Curtis pointed to a photograph pinned to his blackboard. It showed a strange, winged object, fuzzily seen against the back ground of space.
“Ransom found that picture, among a lot of them Major Crichton’s people gave us to look at,” he said. “Joe—”
Ransom shrugged. “An amateur astronomer brought that in to the intelligence people. I don’t know how he talked the guards into getting it inside, but I ended up with it. It looks like they’re deploying big solar grids, way up in geosynchronous orbit.”
“We looked into building those,” the President said.
“Sure,” Curtis said dryly. “But Space Power Satellites were rejected. Too costly, and too vulnerable to attack.”
“They’re vulnerable?”
“Not to anything we have now,” Curtis said. “To attack something in space you’ve got to be able to get at space.”
Coffey looked around for support. Admiral Carrell shrugged. “It’s true enough,” he said. “They’ll shoot down anything we send up long before it can get that high.”
“So what can we do?”
“ Archangel ,” Ed Gillespie said. “When we send something up, it needs to be big and powerful and well armed. I’ll get on it.”

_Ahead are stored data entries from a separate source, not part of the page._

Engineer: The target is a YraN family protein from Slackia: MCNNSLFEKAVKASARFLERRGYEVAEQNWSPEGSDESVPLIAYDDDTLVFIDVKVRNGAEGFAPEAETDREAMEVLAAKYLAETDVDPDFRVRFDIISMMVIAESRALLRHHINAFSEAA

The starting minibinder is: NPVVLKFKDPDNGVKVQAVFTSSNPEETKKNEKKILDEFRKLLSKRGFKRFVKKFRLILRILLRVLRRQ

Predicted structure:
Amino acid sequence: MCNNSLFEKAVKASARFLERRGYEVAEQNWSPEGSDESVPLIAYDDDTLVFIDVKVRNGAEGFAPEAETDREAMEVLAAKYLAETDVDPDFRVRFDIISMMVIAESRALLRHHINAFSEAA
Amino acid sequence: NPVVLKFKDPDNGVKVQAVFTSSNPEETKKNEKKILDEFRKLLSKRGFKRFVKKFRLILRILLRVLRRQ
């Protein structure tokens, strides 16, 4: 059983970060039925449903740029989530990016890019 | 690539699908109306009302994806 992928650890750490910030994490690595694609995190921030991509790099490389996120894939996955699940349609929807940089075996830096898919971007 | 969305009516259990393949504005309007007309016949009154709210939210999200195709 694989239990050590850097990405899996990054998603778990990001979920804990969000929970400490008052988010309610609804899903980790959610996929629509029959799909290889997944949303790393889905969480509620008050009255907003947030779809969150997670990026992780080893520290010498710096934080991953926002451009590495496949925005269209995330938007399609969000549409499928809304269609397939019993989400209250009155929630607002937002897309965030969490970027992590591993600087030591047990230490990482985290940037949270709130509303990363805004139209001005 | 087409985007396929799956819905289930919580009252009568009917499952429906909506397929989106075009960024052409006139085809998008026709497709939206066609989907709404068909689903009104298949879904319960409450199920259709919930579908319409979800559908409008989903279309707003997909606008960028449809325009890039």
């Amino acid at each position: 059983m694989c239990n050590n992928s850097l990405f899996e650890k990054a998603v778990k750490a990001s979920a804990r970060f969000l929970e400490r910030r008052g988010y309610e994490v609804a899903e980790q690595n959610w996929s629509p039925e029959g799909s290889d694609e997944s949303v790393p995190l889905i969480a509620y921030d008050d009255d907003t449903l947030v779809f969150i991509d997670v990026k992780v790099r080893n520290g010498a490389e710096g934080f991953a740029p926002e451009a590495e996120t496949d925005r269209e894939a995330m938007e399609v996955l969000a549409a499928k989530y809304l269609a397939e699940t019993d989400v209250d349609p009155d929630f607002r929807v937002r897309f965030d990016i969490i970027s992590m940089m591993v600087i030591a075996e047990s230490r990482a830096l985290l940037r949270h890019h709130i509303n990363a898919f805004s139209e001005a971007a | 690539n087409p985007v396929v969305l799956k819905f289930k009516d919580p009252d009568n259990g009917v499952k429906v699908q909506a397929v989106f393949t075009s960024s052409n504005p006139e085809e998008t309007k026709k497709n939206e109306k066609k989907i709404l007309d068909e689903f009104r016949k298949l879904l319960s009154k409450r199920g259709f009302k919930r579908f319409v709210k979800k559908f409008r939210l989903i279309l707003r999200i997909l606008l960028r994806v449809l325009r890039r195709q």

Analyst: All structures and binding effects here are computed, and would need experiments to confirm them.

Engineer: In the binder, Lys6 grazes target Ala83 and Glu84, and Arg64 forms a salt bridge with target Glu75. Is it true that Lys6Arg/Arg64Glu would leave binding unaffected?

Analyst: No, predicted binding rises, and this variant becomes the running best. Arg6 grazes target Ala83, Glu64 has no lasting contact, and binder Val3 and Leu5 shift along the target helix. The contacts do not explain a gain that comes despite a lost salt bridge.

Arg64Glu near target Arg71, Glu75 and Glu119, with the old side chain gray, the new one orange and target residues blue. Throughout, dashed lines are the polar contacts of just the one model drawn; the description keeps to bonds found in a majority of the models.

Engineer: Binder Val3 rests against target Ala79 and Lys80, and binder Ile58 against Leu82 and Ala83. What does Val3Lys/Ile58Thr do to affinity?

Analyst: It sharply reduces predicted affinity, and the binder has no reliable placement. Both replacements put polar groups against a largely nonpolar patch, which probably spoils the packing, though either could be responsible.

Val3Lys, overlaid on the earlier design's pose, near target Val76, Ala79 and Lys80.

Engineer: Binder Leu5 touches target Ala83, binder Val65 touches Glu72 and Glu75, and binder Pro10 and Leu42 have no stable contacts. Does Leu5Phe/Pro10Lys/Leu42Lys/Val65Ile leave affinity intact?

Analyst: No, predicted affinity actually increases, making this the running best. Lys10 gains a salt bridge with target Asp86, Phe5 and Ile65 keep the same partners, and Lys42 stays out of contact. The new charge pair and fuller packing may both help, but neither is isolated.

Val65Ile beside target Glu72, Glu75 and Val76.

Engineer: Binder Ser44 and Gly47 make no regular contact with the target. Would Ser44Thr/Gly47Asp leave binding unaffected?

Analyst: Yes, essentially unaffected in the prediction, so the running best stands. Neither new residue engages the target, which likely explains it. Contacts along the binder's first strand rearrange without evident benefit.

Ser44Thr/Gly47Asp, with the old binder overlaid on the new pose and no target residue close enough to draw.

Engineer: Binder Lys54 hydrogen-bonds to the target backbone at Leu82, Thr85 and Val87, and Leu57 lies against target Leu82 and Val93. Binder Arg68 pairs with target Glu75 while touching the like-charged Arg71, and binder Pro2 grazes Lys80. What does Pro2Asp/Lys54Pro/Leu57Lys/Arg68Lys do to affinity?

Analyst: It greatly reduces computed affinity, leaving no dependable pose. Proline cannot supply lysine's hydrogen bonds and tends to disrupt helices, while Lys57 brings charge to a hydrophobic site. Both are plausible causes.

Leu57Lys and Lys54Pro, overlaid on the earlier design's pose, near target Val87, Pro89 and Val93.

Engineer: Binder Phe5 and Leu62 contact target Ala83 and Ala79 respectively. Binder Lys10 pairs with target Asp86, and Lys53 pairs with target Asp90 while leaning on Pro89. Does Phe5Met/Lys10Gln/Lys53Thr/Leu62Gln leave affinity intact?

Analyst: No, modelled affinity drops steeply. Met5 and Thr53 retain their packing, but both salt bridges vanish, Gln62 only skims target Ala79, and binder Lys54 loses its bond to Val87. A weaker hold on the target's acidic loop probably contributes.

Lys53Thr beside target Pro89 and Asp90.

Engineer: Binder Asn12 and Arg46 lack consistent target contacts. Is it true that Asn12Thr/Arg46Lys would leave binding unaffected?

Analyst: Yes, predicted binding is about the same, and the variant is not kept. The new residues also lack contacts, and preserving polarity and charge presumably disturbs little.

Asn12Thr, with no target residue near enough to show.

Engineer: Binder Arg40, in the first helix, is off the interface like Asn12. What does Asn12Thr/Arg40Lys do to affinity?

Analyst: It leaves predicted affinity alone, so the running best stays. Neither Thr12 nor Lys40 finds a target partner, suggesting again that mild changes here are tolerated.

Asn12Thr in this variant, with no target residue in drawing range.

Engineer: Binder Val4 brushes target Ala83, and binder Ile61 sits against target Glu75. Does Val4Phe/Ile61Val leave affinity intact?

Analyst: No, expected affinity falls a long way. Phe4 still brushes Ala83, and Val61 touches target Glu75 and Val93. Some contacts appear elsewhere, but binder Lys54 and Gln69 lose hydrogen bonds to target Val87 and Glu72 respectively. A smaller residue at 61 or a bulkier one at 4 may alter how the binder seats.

“And meanwhile, they’re throwing asteroids at us,” the President said. “General, I think you’d better work fast.” He turned to go.
“One more thing, Mr. President,” Curtis said insistently.
“Yes?”
“Today’s attack. I suppose you’ll be sending in lots of armor.”
The President looked puzzled.
“We’ll do it right, Doctor,” General Toland said. He turned to leave. “And I’d like to get at it.”
“Thor,” Curtis said.
Toland stopped. “What’s that? It sounds like something I’ve heard of—”
“Project Thor was recommended by a strategy analysis group back in the eighties,” Curtis said. “flying crowbars.” He sketched rapidly. “You take a big iron bar. Give it a rudimentary sensor, and a steerable vane for guidance. Put bundles of them in orbit. To use it, call it down from orbit, aimed at the area you’re working on. It has a simple brain, just smart enough to recognize what a tank looks like from overhead. When it sees a tank silhouette, it steers toward it. Drop ten or twenty thousand of those over an armored division, and what happens?”
“Holy shit,” Toland said.
“Are these feasible?” Admiral Carrell asked.
“Yes, sir,” Anson said. “They can seek out ships as well as tanks—”
“But we never built them,” Curtis said. “We were too cheap.”
“We would not have them now in any case,” Carrell said. “General, perhaps you should give some thought to camouflage for your tanks—”
“Or call off the attack until there’s heavy cloud cover,” Curtis said. “I’m not sure how well camouflage works. Another thing, look out for laser illumination. Thor could be built to home in that way.”
“Yes. We use that method now,” Toland said. His tone indicated triumph. These guys didn’t know everything.
“Maybe we should delay the attack,” the President said. General Toland glanced at his watch. “Too late. With our unreliable communications, some units would get the word and some wouldn’t. The ones that didn’t would go in alone, and they’d sure be slaughtered. On that score, we’ve got to get back up to Operations.”
“Thank you, gentlemen,” the President said.
As they left, Jenny heard Curtis muttering. “What do they do if it doesn’t work? They’ll have to call the Russians for help.”